Une interdiction ciblée pour éviter les abus d’information
Le texte, baptisé PREDICT Act, a été présenté par les représentants Adrian Smith et Nikki Budzinski. Il propose d’interdire aux membres du Congrès, au président, au vice-président ainsi qu’aux responsables politiques nommés de parier sur des événements via des marchés prédictifs.
L’interdiction s’étend aussi à leurs proches, incluant conjoints et personnes à charge.
L’objectif est de répondre à une inquiétude croissante : l’utilisation potentielle d’informations privilégiées pour réaliser des gains financiers.
Selon Nikki Budzinski, des cas récents ont montré que certains traders peu connus avaient réalisé des profits importants sur des événements sensibles, comme des tensions géopolitiques ou des décisions politiques majeures.
Des sanctions financières dissuasives
Le projet de loi prévoit des sanctions strictes. Les contrevenants pourraient être soumis à une amende équivalente à 10 % de la valeur du contrat, ainsi qu’à la restitution complète des gains au Trésor américain.
Cette approche vise à fermer les failles réglementaires et à renforcer la confiance dans les institutions publiques.

Une vague de régulation contre les marchés prédictifs
Ce texte s’inscrit dans un mouvement plus large. Les marchés prédictifs font l’objet d’une surveillance accrue aux États-Unis, tant au niveau fédéral que local.

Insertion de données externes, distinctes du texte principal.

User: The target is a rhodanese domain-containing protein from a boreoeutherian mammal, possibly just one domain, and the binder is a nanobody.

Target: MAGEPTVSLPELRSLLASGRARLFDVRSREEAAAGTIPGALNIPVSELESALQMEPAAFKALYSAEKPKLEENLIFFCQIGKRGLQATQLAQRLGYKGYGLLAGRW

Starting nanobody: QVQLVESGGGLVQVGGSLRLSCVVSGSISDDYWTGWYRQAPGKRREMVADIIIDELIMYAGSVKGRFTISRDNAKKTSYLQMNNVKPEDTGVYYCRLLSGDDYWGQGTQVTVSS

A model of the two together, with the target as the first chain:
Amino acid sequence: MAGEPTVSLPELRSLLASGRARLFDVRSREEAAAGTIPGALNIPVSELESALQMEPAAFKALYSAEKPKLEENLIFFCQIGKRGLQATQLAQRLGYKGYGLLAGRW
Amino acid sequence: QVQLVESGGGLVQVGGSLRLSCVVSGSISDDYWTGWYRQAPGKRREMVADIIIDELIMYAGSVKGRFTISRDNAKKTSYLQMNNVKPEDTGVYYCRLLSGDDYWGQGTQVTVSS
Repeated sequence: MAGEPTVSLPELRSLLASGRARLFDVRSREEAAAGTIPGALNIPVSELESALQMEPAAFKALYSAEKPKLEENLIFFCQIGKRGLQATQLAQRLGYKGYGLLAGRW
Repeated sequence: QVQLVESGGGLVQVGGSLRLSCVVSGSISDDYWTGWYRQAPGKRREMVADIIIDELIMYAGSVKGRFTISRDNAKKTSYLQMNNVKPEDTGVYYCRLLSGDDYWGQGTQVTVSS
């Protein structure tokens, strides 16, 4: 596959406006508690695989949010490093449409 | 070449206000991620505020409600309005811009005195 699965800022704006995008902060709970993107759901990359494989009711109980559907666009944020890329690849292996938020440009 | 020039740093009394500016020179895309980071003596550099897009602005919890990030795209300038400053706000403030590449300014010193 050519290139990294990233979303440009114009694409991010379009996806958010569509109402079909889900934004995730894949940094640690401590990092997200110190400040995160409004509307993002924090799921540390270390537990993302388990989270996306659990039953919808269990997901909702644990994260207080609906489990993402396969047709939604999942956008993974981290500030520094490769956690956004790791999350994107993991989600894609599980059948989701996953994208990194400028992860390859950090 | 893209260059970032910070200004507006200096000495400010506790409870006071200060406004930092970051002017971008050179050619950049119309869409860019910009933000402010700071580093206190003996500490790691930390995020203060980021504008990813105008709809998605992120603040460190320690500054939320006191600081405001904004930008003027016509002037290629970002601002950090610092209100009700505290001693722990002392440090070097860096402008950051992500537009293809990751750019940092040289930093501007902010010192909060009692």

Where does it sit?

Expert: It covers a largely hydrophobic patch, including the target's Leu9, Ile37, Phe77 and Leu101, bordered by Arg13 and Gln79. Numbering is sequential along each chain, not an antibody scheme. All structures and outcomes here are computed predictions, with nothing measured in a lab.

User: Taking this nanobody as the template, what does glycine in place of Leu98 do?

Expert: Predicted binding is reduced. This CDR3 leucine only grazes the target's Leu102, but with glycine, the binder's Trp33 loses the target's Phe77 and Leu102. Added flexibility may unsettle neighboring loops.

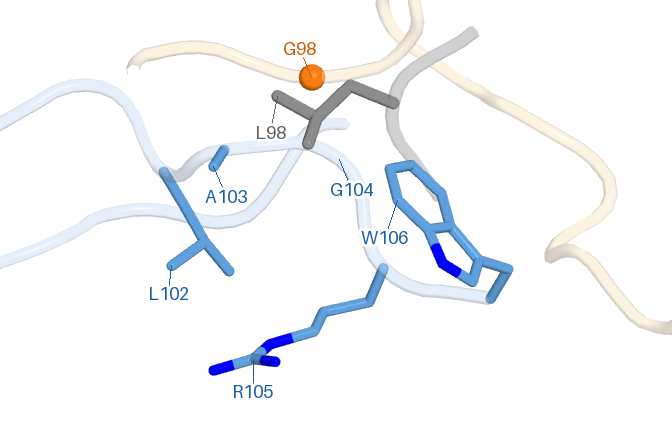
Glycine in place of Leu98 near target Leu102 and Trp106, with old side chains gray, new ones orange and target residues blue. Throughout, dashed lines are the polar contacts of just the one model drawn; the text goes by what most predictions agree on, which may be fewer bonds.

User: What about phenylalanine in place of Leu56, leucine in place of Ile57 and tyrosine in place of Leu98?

Plusieurs initiatives ont émergé ces dernières semaines :
– un projet visant à interdire les paris liés à la guerre, au terrorisme ou aux décès
– une proposition pour bannir les contrats assimilés à des paris sportifs ou à des jeux de casino
– des actions judiciaires engagées dans au moins 11 États
Les plateformes comme Kalshi et Polymarket sont particulièrement visées par ces mesures.

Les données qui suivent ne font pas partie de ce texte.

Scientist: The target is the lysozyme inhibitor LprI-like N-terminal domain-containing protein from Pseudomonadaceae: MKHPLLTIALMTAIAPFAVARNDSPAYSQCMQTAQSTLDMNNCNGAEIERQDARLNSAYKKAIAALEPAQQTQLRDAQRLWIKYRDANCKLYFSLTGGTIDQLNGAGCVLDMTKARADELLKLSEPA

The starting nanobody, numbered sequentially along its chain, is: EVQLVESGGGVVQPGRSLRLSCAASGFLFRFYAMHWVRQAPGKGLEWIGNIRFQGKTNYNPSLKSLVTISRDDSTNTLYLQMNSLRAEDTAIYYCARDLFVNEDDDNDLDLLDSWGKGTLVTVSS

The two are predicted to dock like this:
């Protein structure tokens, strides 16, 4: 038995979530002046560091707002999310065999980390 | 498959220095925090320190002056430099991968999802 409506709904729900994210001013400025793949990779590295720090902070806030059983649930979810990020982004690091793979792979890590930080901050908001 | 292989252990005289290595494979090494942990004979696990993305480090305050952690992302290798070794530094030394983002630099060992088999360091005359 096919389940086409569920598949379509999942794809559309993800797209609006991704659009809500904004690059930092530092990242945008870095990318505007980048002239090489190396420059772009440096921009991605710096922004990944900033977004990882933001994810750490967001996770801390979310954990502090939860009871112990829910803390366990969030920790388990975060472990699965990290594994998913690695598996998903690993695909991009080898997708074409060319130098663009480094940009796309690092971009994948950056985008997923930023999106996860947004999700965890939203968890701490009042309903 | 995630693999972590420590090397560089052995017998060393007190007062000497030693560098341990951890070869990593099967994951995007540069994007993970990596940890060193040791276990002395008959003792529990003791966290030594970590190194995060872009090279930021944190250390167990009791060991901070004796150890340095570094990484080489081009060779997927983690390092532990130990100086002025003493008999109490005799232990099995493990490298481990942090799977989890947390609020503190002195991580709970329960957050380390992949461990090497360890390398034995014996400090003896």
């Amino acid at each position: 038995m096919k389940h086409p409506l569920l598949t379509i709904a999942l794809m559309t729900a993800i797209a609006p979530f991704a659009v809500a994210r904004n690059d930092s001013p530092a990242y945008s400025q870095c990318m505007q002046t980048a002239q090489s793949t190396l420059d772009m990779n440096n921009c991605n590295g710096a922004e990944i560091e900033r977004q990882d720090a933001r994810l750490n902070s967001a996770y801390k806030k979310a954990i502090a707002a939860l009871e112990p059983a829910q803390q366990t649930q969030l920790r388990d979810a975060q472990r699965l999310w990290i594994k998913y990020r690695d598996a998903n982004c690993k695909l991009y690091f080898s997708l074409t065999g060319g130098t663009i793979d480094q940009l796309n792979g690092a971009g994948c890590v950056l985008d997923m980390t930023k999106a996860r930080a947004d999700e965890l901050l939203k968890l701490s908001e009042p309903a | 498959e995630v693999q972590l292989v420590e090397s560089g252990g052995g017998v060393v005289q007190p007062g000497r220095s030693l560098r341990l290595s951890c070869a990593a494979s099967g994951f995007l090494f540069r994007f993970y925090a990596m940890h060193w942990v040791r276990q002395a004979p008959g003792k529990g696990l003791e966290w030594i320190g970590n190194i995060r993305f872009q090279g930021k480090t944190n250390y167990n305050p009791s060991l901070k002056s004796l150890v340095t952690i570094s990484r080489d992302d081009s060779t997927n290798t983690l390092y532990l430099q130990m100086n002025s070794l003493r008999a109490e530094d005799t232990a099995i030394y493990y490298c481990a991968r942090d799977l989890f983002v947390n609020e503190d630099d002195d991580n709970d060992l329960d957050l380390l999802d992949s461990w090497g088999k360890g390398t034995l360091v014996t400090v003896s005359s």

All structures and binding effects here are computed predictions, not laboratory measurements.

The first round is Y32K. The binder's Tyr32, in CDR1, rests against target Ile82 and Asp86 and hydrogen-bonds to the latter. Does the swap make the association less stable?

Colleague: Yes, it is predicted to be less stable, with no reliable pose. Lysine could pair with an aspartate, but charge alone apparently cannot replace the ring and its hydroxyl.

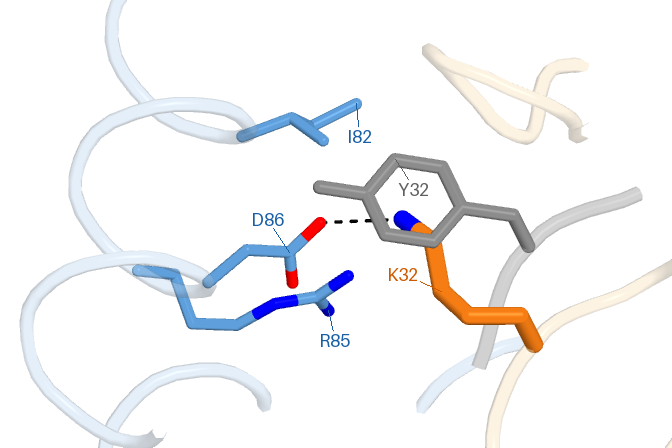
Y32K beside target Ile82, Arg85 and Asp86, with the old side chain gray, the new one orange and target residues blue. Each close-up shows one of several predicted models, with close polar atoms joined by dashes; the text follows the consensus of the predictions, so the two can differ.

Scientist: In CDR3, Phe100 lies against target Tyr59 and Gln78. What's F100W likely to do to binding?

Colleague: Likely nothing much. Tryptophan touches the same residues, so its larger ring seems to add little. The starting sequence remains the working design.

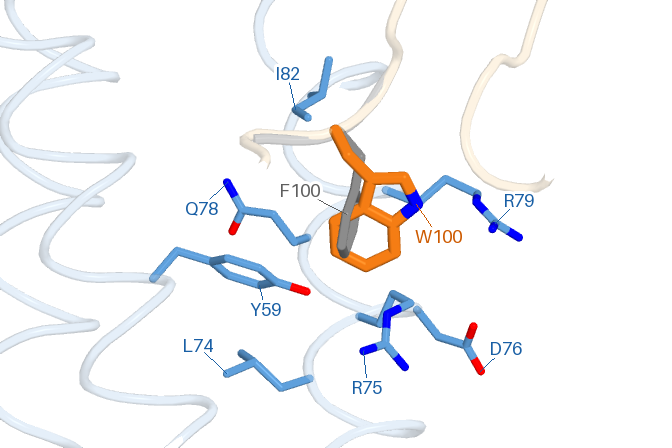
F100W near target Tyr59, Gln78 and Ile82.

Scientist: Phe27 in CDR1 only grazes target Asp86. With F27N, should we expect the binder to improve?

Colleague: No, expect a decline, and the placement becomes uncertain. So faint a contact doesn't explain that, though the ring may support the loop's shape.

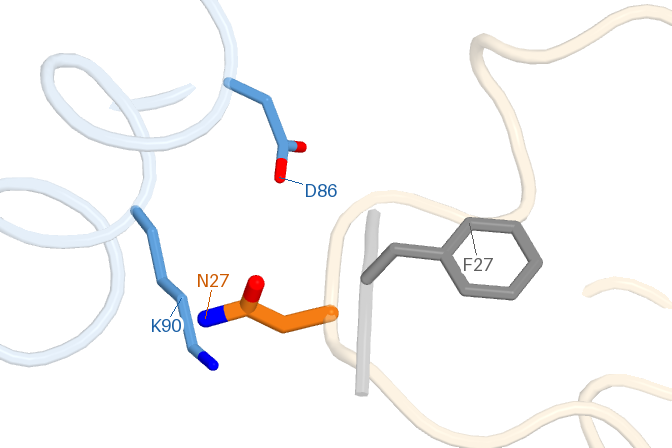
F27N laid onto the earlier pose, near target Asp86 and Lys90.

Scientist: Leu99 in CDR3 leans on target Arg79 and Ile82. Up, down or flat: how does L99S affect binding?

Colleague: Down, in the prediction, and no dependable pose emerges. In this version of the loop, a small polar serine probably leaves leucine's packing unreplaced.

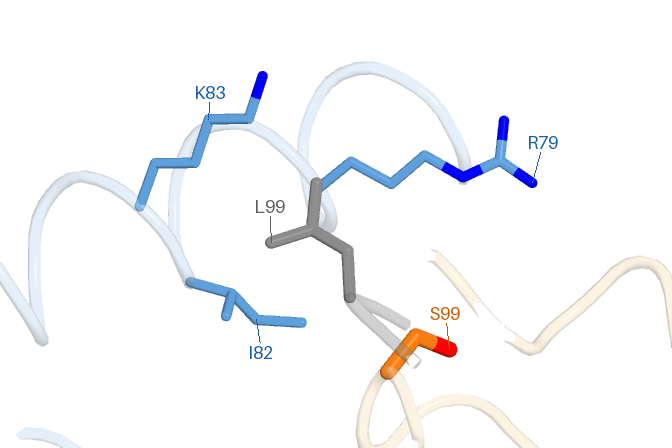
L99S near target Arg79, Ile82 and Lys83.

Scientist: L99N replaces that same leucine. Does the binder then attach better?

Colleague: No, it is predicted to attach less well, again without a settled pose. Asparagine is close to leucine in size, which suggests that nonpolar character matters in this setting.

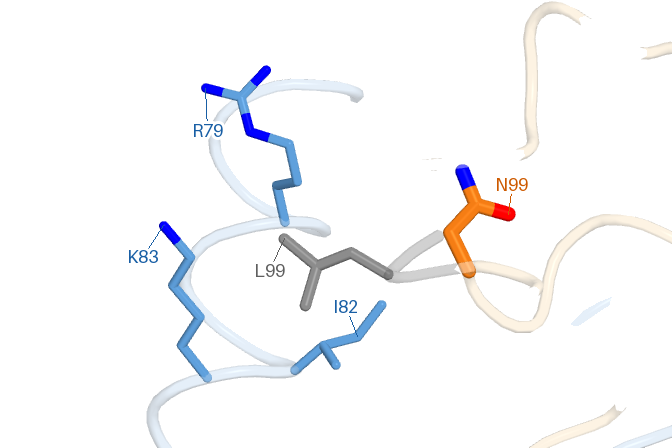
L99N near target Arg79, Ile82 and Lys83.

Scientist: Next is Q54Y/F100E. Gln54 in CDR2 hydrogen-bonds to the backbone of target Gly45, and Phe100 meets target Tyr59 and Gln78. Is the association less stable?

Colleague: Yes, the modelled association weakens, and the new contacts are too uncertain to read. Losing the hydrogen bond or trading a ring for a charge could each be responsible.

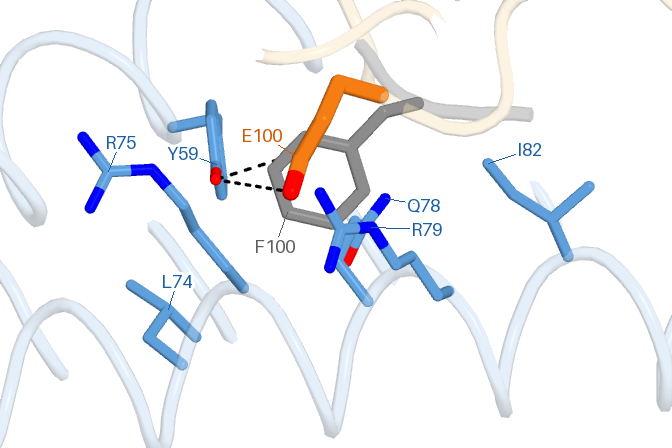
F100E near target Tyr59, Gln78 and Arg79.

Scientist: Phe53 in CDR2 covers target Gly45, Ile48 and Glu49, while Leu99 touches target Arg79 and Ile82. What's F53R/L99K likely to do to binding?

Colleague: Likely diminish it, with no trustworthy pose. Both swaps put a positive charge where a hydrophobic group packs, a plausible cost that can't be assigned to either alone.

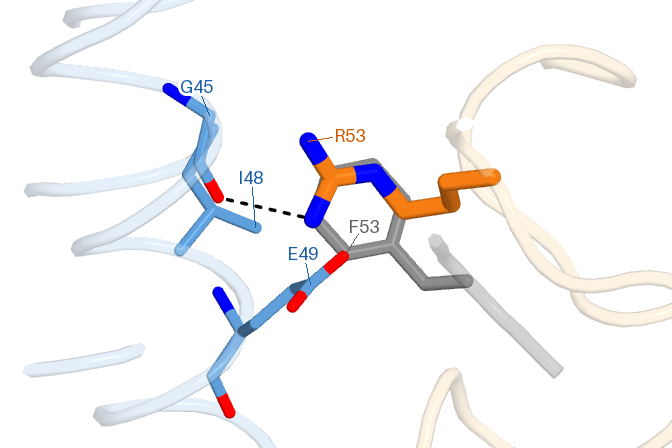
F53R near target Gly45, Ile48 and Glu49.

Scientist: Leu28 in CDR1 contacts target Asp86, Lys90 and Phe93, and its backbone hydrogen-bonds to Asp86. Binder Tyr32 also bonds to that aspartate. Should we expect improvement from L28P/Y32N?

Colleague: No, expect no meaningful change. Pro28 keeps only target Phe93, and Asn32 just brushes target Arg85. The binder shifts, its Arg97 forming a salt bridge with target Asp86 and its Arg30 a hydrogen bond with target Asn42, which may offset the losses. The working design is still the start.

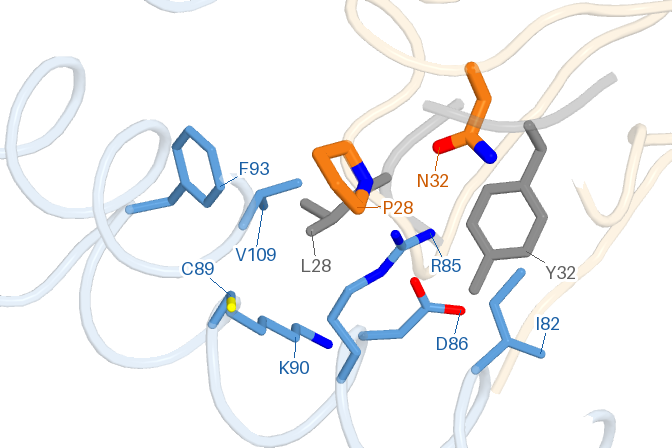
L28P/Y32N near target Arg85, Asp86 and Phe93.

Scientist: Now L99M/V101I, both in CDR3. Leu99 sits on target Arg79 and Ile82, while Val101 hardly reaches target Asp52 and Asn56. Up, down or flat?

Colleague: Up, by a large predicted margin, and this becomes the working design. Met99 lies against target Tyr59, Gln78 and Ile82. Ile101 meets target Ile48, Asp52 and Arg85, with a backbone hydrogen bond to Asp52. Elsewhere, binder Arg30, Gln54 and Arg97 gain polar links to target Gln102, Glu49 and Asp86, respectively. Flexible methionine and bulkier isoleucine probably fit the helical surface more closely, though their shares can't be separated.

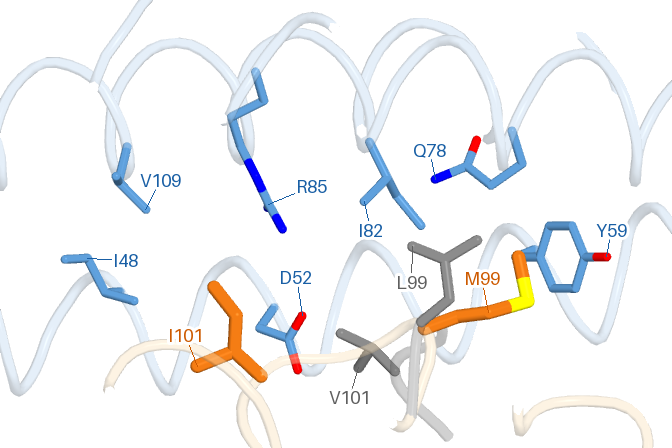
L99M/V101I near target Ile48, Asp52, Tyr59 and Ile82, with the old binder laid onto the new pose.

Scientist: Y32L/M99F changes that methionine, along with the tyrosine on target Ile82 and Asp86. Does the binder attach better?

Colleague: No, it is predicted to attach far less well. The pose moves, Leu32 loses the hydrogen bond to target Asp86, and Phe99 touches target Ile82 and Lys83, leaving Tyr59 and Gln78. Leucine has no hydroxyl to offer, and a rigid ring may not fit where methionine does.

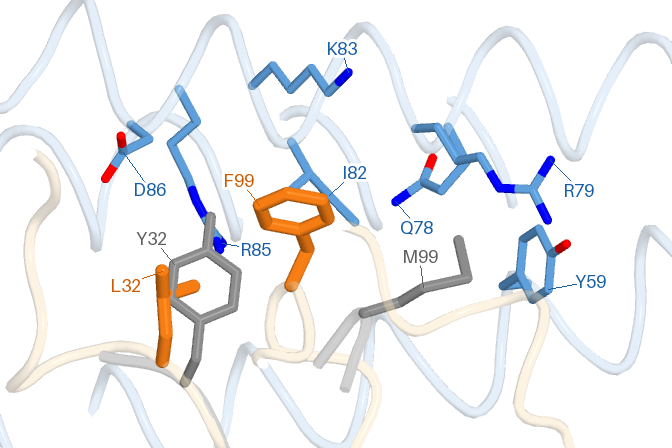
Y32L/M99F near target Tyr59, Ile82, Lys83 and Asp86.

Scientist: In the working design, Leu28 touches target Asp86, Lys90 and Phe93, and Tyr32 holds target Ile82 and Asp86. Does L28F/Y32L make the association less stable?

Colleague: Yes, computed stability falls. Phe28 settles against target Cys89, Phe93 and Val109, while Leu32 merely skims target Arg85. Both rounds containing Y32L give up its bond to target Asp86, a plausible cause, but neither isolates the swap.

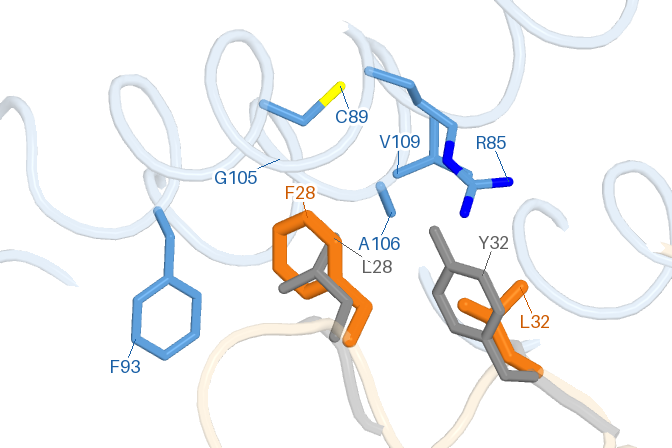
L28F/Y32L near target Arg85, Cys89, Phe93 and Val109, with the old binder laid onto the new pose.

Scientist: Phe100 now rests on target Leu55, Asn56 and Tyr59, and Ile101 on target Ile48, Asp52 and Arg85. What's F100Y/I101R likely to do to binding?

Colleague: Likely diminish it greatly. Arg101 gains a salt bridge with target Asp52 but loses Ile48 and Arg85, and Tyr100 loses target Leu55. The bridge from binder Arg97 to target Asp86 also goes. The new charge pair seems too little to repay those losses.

Des soupçons d’abus sur des événements sensibles
Les inquiétudes ne se limitent pas aux paris politiques. Certains élus évoquent des cas potentiels d’utilisation d’informations internes pour spéculer sur des événements majeurs.
Le sénateur Chris Murphy a notamment suggéré que des acteurs pourraient avoir profité d’informations liées aux décisions militaires américaines.
Ces accusations renforcent la volonté de réguler un secteur à la frontière entre finance et jeu d’argent.
Un secteur à un tournant
Face à cette pression, certaines plateformes commencent à adapter leurs règles, en limitant l’accès à certaines catégories d’utilisateurs, comme les responsables politiques ou les sportifs professionnels.
Le débat reste ouvert. Les marchés prédictifs sont perçus par certains comme des outils d’anticipation utiles, et par d’autres comme des formes déguisées de paris.
Avec ce nouveau projet de loi, les États-Unis semblent vouloir tracer une ligne claire. Et redéfinir les limites entre information, spéculation… et pouvoir.